Virtual Presentation SRB Virtual Awards 2020

miR-155 controls the efficiency of placental development through the Angiotensin Type 1 Receptor (#1)

Anya L Arthurs 1 , Eugenie R Lumbers 2 , Celine Corbisier de Meaultsart 2 , Sarah Robertson 3 , John Schjenken 2 3 , Kirsty G Pringle 2
  1. Flinders University, Bedford Park, SA, Australia
  2. Hunter Medical Research Institute, University of Newcastle, Newcastle, NSW, Australia
  3. University of Adelaide, Adelaide, SA, Australia

The angiomiR miR-155 has been implicated in the development of both healthy and abnormal placentae, yet the precise role is unknown. A known mRNA target of miR-155 is angiotensin II receptor 1 (AT1R). Increasing placental AT1R is pro-proliferative and promotes placentation, therefore we investigated the hypothesis that AT1R regulation by miR-155 controls placental growth.

To determine the effects of miR-155 on proliferation of trophoblasts, HTR-8/SVneo cells were cultured with a miR-155 mimic at varying concentrations. Increasing doses of the miR-155 mimic significantly reduced both AT1R mRNA abundance (by 60%) and trophoblast cell proliferation (by up to 90%) as assessed by qPCR and the xCELLigence RTCA system, respectively.

To support these in vitro experiments, we utilised a miR-155-/- mouse model to measure effects of miR-155 in the placenta. Pregnant miR-155+/+ and miR-155-/- mice were sacrificed at post-coital day 17.5 and tissues were collected.
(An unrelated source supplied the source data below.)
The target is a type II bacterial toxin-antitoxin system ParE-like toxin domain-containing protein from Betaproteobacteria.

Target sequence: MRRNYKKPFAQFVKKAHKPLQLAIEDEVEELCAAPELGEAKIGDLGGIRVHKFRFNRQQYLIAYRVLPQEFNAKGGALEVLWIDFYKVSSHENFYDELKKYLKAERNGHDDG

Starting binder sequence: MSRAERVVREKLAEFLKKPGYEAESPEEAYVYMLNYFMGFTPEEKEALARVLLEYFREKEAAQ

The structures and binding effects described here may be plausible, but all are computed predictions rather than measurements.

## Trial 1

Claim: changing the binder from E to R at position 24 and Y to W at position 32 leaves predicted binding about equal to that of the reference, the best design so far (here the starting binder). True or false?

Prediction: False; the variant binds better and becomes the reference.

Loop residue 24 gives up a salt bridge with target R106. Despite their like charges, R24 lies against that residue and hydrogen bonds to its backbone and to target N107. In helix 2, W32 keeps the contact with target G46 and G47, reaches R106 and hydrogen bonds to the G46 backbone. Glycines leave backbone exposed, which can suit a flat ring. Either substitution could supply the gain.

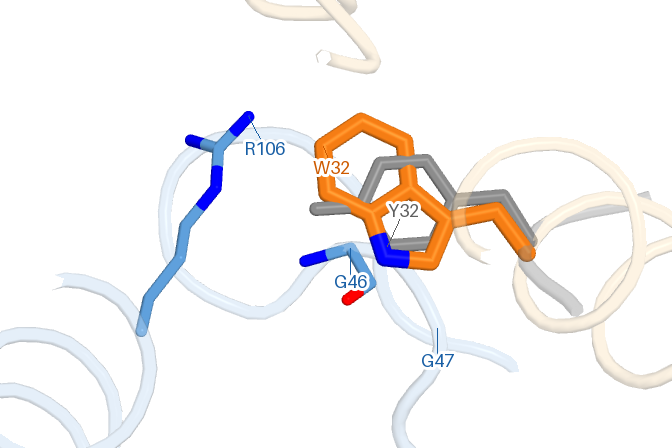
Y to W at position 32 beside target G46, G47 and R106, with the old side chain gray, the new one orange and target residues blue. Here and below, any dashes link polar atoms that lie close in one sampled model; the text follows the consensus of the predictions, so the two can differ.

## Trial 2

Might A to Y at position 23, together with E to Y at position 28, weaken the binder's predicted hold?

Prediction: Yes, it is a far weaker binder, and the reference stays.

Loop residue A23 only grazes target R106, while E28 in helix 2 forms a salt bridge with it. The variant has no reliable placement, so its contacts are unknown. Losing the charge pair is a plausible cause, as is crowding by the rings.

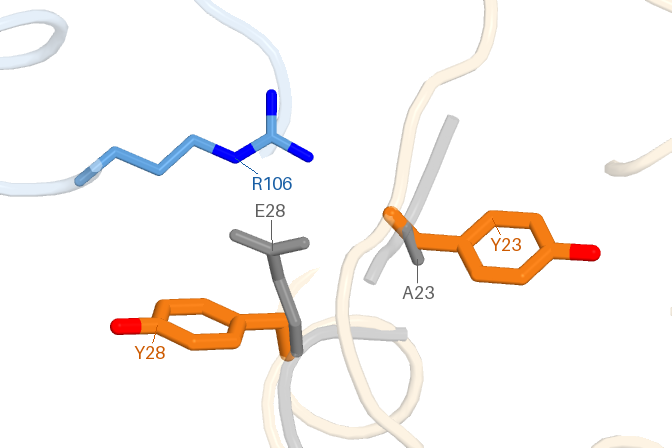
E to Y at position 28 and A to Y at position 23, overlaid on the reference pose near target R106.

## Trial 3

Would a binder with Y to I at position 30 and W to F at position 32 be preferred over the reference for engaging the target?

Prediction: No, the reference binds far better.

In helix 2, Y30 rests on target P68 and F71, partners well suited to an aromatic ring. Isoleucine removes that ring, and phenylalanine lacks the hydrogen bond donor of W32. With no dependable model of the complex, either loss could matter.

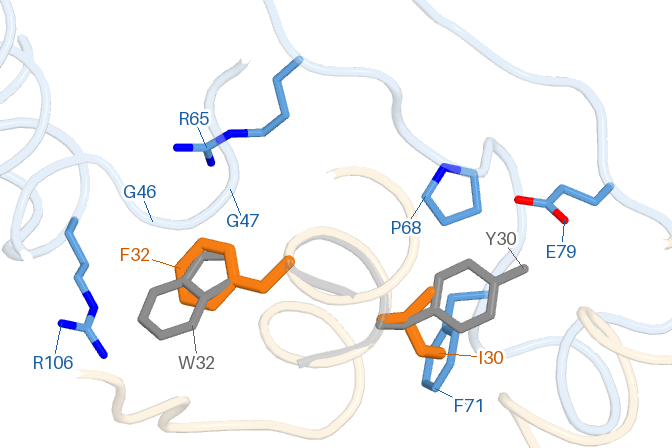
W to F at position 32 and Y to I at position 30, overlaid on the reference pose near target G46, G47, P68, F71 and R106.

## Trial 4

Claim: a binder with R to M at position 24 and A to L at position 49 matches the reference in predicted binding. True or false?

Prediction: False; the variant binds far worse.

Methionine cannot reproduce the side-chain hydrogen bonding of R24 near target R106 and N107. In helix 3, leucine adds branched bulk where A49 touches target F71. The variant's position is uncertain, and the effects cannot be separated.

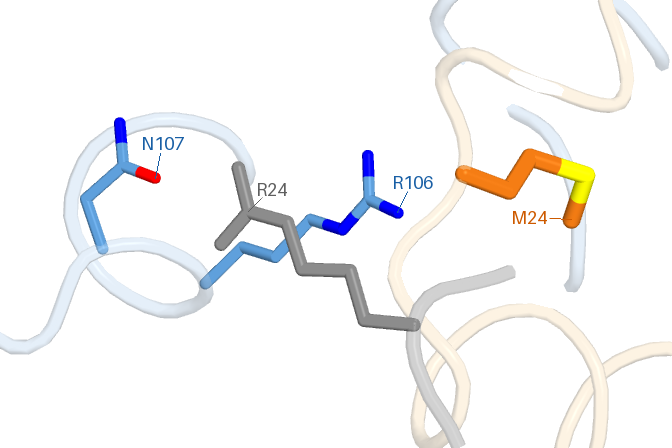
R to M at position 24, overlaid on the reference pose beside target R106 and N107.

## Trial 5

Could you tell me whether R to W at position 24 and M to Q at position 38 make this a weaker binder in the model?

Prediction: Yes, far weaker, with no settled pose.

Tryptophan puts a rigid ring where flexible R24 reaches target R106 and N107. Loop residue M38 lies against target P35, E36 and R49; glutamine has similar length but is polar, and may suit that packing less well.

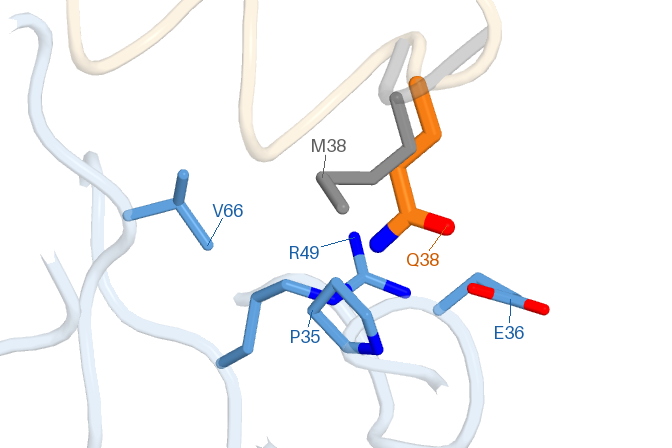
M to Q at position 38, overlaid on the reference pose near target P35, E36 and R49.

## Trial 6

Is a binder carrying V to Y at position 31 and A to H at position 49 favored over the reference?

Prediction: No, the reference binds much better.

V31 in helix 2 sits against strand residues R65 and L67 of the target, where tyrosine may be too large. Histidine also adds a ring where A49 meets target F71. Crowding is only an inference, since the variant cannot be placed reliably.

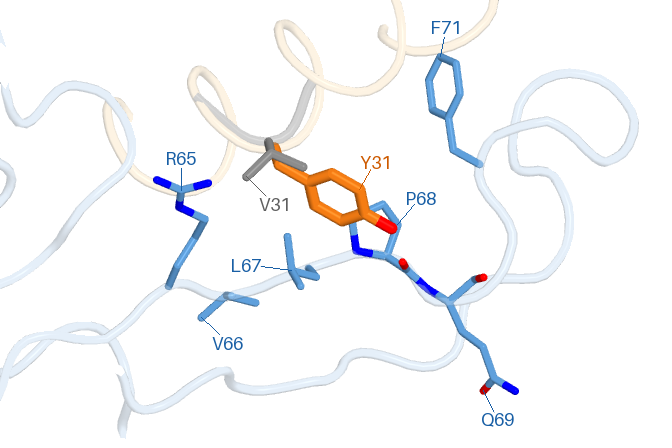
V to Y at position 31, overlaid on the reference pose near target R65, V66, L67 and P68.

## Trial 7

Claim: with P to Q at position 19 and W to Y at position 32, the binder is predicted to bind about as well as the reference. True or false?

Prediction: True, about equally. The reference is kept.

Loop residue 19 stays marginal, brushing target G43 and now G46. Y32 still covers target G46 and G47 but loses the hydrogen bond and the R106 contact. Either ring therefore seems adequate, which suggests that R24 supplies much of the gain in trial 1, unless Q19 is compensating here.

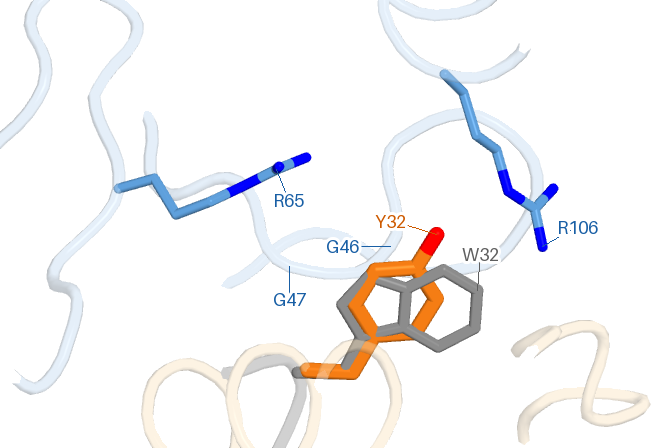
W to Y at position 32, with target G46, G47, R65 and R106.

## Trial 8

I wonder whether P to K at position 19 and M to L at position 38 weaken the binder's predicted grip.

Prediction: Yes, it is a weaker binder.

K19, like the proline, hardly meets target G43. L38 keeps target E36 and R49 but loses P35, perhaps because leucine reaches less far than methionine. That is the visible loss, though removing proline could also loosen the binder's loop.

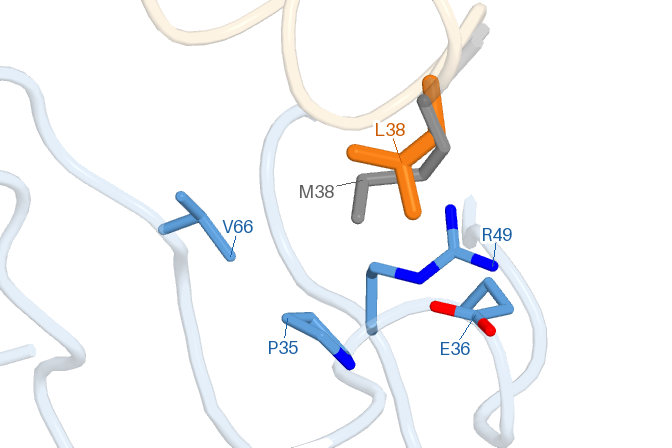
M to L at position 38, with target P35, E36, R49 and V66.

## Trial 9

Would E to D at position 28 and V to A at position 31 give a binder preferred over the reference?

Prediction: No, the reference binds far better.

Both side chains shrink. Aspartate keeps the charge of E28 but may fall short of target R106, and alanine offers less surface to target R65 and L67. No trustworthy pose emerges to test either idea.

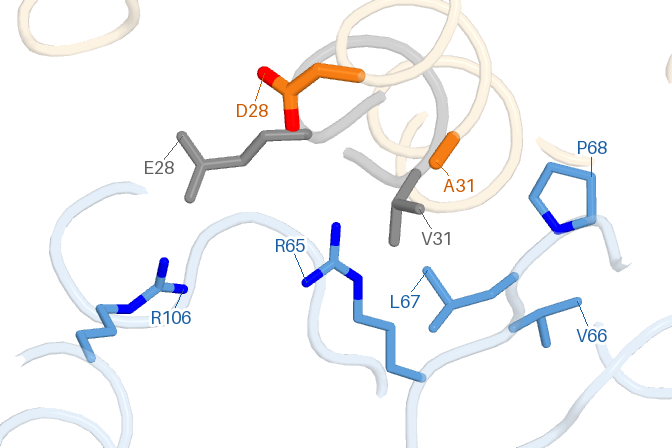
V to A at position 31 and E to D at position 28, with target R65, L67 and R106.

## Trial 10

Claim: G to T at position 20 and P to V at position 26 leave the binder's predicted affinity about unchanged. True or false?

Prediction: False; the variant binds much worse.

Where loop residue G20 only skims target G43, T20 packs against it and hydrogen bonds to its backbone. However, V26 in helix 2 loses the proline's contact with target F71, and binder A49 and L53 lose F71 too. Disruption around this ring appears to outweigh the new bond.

Placentae and fetuses were weighed, prior to immunohistochemistry and harvesting for RNA and protein. miR-155 was undetectable by qPCR in placentae from miR-155-/- dams, with AT1R mRNA and protein shown to be significantly increased (n=4-9 placentae/dam, 10 dams total).

Placentae from miR-155-/- dams showed significantly larger labyrinth zones and labyrinth:placental area ratios compared with controls, however placental weight was unchanged. Moreover, miR-155-/- dams produced pups that were significantly heavier, with unchanged fetal:placental weight ratios compared with control mice.

This study showed that placental miR-155 reduces AT1R mRNA and protein abundance, and decreases trophoblast proliferation. Knockout of miR-155 amplified labyrinth zone growth, increasing substrate transfer to the fetus, and subsequently increasing fetal weight. This shows that miR-155 controls placental growth by suppressing AT1R. 

miR-155 regulation is clearly essential for normal placental, and hence fetal, growth. Since miR-155 is dysregulated and secreted in preeclampsia, it may be a useful biomarker or therapeutic target for early detection and resolution.

  1. Cheng, W., Liu T, Jiang F, Liu C, Zhao X, Gao Y, Liu Z. (2011). "microRNA-155 regulates angiotensin II type 1 receptor expression in umbilical vein endothelial cells from severely pre-eclamptic pregnant women." International Journal of Molecular Medicine 27: 393-399.
  2. Walther, T., Jank A, Heringer-Walther S, Horn LC, Stepan H. (2008). "Angiotensin II Type 1 Receptor Has Impact on Murine Placentation." Placenta 29(10): 905-909.
  3. Pineles, B., Romero R, Montenegro D, Tarca AL, Han YM, Kim YM, Draghici S, Espinoza J, Kusanovic JP, Mittal P, et al. (2007). "Distinct subsets of microRNAs are expressed differentially in the human placentas of patients with preeclampsia." Am J Obstet Gynecol 196(3): 261-266.